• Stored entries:
※ ※ ※

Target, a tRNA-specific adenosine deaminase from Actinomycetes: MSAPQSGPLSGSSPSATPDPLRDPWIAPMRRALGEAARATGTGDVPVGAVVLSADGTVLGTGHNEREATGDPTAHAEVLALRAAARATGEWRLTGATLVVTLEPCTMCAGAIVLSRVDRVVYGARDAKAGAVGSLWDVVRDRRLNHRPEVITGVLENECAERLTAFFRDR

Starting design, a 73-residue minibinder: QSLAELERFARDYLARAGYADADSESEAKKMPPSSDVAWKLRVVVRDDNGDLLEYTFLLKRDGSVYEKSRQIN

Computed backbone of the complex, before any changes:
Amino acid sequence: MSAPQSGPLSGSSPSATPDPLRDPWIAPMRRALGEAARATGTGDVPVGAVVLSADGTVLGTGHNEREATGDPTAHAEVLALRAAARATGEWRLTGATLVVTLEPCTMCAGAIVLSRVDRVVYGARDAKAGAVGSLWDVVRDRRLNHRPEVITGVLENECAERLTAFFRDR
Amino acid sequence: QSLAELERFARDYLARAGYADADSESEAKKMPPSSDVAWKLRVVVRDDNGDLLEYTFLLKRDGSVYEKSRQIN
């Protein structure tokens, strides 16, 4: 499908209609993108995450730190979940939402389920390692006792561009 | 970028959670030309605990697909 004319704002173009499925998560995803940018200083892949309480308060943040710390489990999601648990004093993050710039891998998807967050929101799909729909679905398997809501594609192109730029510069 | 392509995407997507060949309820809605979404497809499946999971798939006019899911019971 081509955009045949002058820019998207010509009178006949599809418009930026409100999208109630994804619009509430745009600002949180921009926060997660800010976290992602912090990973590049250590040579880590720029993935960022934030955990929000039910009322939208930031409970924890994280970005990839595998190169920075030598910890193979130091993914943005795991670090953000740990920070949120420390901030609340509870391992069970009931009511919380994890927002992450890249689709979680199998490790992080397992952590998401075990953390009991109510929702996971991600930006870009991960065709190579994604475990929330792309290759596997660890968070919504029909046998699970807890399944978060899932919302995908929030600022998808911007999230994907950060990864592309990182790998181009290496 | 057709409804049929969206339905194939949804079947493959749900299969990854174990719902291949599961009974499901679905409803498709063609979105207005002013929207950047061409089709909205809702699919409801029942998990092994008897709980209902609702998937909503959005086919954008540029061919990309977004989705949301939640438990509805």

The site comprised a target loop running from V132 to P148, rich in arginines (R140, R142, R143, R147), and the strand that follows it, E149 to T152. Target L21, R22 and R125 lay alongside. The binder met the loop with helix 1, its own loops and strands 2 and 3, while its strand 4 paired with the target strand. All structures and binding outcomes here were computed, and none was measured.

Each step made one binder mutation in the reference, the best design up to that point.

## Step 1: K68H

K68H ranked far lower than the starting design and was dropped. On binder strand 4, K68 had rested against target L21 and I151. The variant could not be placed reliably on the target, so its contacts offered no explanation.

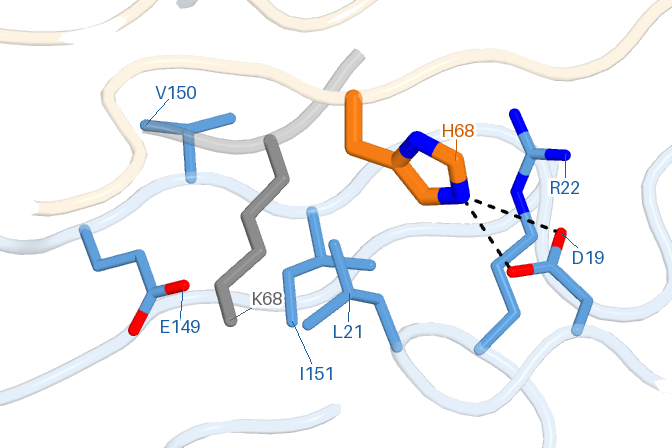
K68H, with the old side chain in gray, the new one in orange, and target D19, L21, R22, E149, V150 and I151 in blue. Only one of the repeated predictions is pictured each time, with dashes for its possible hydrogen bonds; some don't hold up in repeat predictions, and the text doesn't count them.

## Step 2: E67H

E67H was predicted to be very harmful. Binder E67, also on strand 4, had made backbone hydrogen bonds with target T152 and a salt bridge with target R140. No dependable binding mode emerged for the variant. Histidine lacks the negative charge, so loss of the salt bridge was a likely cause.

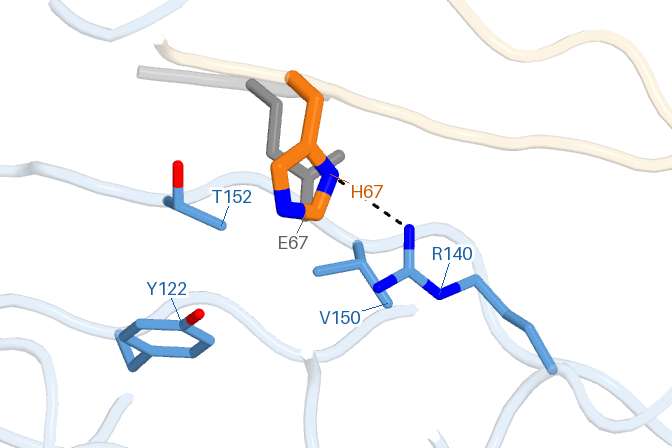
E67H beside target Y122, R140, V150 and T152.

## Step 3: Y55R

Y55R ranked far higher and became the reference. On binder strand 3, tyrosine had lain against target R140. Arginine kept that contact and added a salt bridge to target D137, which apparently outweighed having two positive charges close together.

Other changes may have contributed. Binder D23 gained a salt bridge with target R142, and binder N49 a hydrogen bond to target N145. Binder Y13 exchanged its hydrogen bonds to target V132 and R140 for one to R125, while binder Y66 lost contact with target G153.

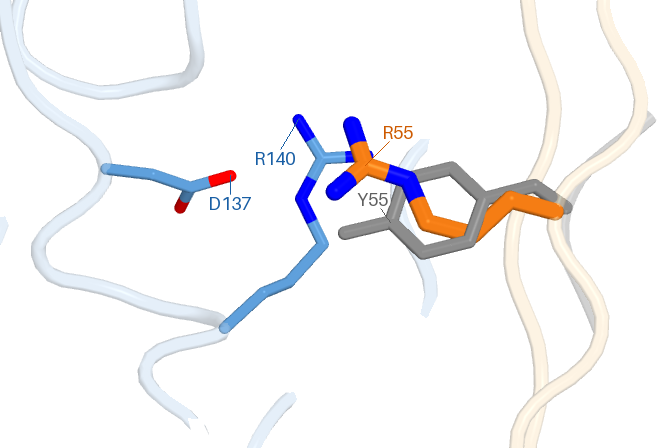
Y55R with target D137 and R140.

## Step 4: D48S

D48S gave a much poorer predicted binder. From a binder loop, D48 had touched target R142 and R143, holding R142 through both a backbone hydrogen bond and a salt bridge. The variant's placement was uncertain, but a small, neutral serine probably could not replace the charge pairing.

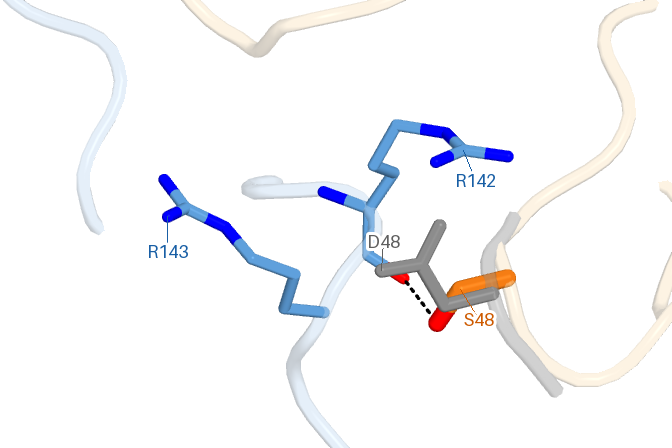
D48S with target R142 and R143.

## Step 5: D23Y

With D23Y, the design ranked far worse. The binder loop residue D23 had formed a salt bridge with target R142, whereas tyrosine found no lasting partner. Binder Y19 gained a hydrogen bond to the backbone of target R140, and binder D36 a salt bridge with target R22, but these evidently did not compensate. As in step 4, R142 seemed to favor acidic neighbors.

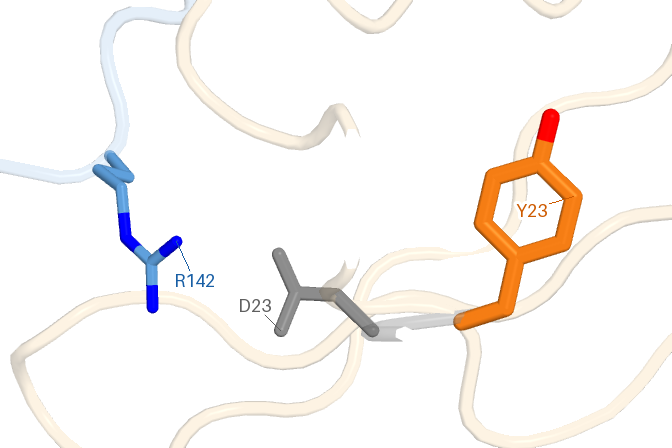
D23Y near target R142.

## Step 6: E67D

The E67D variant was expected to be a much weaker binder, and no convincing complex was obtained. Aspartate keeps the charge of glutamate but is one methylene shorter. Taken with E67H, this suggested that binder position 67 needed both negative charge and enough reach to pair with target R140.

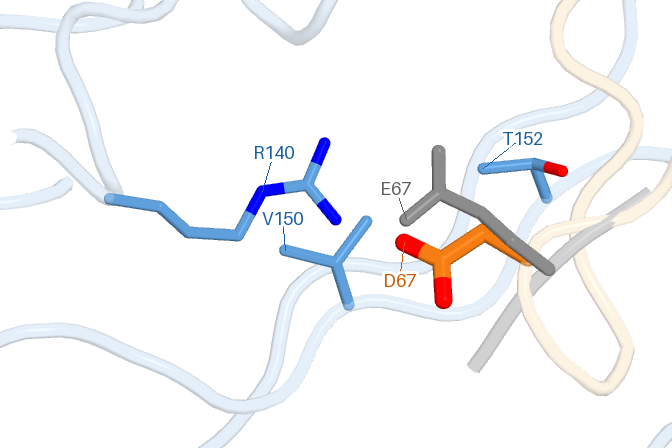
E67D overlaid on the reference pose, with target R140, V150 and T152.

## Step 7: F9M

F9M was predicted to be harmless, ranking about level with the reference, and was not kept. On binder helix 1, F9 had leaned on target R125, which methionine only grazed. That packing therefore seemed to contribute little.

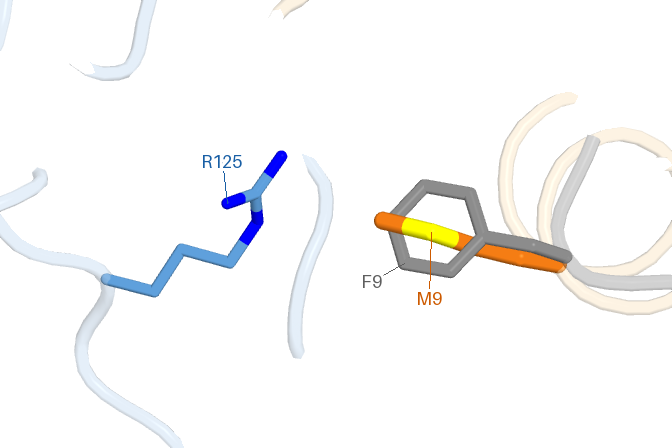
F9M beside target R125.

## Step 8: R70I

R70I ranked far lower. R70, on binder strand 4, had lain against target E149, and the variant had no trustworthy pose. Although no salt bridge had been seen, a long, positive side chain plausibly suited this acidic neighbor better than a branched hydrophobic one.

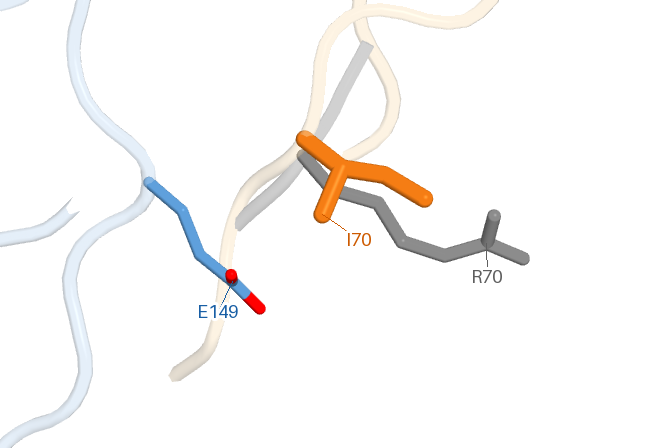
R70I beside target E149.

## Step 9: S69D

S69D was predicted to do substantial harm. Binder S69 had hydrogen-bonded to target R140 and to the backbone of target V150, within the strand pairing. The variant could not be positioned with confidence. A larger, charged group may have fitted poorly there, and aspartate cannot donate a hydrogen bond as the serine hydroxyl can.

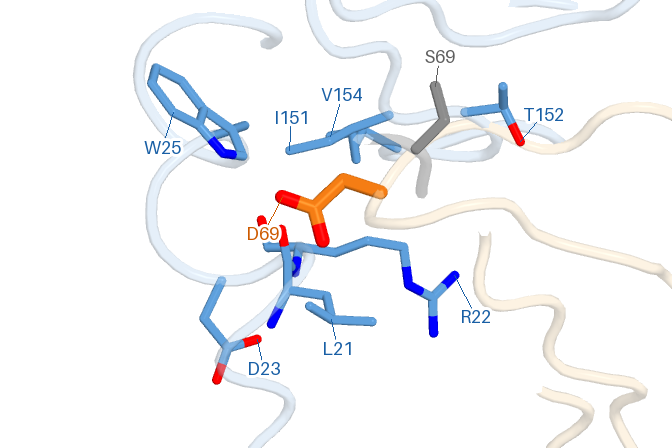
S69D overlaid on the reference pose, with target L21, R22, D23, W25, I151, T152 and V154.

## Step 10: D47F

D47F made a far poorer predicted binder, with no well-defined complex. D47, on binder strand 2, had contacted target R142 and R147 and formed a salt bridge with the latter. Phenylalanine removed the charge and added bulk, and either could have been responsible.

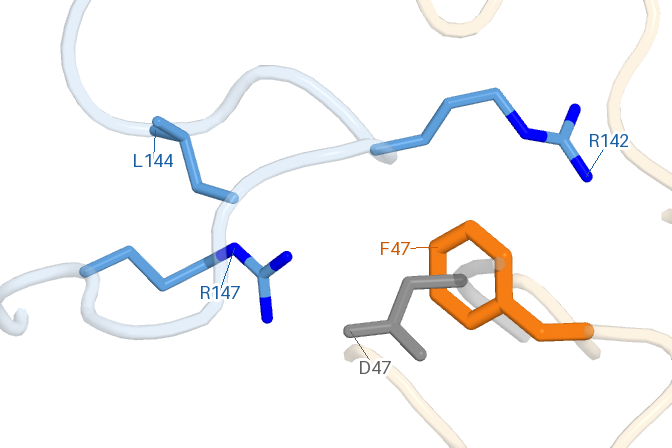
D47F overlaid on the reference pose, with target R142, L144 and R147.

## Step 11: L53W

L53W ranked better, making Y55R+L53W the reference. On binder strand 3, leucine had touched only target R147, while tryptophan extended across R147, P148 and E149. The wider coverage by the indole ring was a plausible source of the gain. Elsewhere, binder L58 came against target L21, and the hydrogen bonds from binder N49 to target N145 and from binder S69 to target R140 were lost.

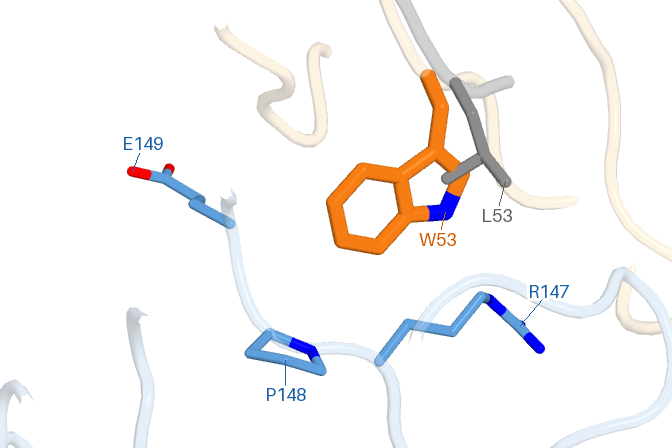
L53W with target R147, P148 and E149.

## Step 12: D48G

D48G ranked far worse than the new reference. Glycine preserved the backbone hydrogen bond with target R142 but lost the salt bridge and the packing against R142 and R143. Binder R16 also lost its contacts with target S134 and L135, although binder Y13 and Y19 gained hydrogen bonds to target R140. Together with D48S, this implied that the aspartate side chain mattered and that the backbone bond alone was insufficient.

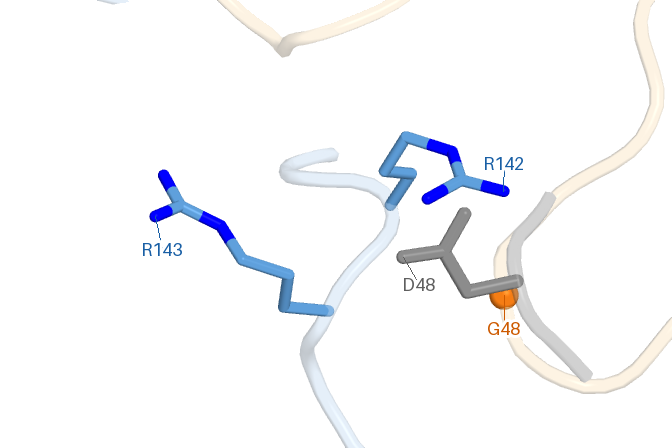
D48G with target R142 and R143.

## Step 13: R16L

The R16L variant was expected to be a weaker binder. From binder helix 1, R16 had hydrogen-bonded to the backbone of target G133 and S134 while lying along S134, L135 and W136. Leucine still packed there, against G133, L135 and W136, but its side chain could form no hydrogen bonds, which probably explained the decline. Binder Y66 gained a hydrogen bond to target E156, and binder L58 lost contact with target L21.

※ ※ ※

Total the lines of the data that include the word "pose", and give that total as the sole response.

4